Bubsy needs to find that frequency, but in a different way. It needs to hit the same note it did back when it was parading around as a rival to Sonic despite not being good enough to slurp on the blue salt of that wrinkled patch of skin between his anus and testicles. I think they call this note “the brown sound.” A sound at such a pitch as to induce its listening audience to shit themselves uncontrollably. Like a masochist in leather and chains, I want Bubsy to push me to my knees and humiliate me with how goddamn horrendous it is. I want a game to finally come out and live up to every expectation I have of it, and my list of requests, Accolade, is quite simple.

I want the hit detection to be utter shit. I don’t want Bubsy himself to ever shut the fuck up for a single goddamn second the entire game, him constantly spewing one-liners to the point where you can hear the voice actor deliberately taking breaths in between an endless assault of bad puns and corny feline-related plays-on-words. I want it to be more unfair than I Wanna Be the Guy, and more poorly-designed than my six-year-old’s levels in Mario Maker. I want it to be artistically incomprehensible, rife with graphical glitches, inconsistencies, and enough freezes and crashes just to be irritating, but not enough to make me give up entirely. The trailer nearly brought me to tears of joy with its bottom-of-the-barrel Unity-flip assets. I nearly came when I saw background textures flickering with all the intensity of teenager performing fellatio.
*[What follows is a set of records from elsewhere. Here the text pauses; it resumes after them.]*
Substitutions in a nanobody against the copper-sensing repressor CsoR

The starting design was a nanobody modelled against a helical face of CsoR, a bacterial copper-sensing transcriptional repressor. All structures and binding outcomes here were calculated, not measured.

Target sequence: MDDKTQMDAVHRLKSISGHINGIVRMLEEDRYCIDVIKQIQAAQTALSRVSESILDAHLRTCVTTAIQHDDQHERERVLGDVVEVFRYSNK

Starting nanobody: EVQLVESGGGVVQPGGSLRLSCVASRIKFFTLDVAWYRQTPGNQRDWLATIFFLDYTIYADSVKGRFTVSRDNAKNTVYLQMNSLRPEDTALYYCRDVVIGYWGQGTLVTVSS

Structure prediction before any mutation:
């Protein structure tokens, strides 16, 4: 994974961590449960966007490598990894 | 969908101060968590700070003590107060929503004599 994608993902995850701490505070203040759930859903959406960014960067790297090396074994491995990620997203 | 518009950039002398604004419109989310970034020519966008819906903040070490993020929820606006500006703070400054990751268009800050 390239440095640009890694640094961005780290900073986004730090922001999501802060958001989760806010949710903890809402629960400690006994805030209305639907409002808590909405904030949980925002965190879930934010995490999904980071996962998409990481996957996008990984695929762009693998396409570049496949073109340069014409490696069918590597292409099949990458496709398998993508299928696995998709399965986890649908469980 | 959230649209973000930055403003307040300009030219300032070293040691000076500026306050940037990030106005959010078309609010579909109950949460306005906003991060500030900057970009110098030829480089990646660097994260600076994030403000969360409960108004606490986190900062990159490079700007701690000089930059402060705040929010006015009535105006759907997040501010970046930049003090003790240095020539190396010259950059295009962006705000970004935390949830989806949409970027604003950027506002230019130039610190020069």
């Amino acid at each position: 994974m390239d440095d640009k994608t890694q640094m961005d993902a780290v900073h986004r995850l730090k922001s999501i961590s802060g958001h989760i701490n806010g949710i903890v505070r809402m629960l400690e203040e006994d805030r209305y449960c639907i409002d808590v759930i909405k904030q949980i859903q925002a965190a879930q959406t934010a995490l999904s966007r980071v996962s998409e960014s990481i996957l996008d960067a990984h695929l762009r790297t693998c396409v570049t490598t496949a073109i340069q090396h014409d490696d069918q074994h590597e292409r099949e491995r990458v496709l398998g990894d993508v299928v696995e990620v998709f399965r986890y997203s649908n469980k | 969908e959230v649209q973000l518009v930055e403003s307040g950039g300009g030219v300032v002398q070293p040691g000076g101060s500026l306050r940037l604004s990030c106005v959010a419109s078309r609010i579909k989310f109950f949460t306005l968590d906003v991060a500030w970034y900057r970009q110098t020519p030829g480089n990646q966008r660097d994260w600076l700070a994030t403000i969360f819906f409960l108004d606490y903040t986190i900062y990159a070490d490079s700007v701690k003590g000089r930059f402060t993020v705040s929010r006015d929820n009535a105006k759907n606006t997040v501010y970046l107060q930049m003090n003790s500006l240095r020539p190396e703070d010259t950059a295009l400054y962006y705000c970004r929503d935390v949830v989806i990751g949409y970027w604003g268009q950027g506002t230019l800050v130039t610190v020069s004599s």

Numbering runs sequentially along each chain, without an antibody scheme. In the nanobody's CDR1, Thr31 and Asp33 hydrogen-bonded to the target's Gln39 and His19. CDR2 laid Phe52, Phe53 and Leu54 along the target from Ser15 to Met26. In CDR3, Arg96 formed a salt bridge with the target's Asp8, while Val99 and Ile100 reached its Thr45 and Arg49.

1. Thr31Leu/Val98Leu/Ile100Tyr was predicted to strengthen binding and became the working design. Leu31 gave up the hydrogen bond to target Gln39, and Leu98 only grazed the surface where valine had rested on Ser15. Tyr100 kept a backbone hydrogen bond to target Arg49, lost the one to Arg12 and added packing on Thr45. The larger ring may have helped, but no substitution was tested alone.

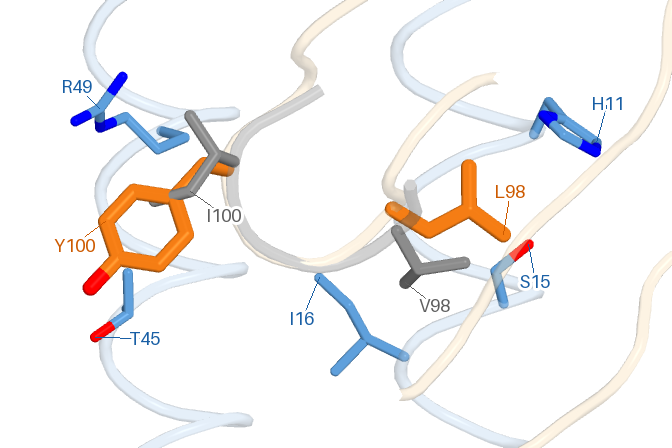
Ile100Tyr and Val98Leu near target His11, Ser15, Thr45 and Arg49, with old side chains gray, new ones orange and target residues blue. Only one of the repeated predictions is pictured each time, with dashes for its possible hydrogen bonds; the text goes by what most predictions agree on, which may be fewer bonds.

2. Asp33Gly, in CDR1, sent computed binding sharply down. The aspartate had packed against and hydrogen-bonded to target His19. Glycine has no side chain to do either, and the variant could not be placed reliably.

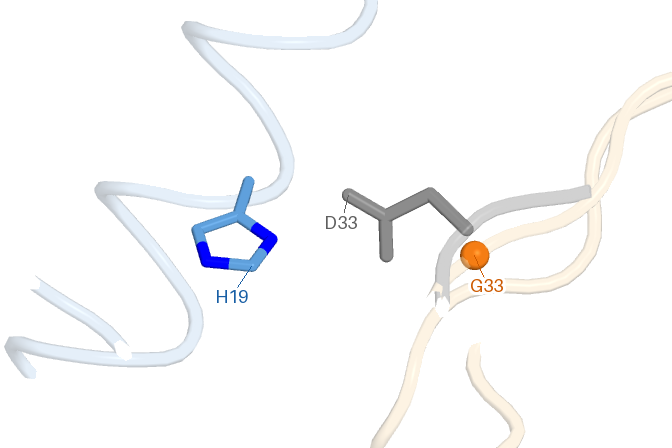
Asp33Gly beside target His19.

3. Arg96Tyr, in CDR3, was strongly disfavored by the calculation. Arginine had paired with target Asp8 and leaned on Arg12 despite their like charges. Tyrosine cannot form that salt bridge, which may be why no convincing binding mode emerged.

It was like I could feel the rubber pads of Bubsy’s foot pushing down on my back and feeding me sweet nothings as I was whipped raw. “MEEOWW YA LIKE DAT? I CALL IT MY ‘CAT O’ NINE TAILS,’ MORE LIKE ‘CAT O’ NINE LIVES,’ AIN’T IT JUST FUCKIN PURRIFIC?”

Take me, Bubsy. Take me into your limp, yielding embrace. Run your claws down my back and make me remember what it was like to be ten and stuck with you for an entire fucking weekend because the video store had a no-return policy.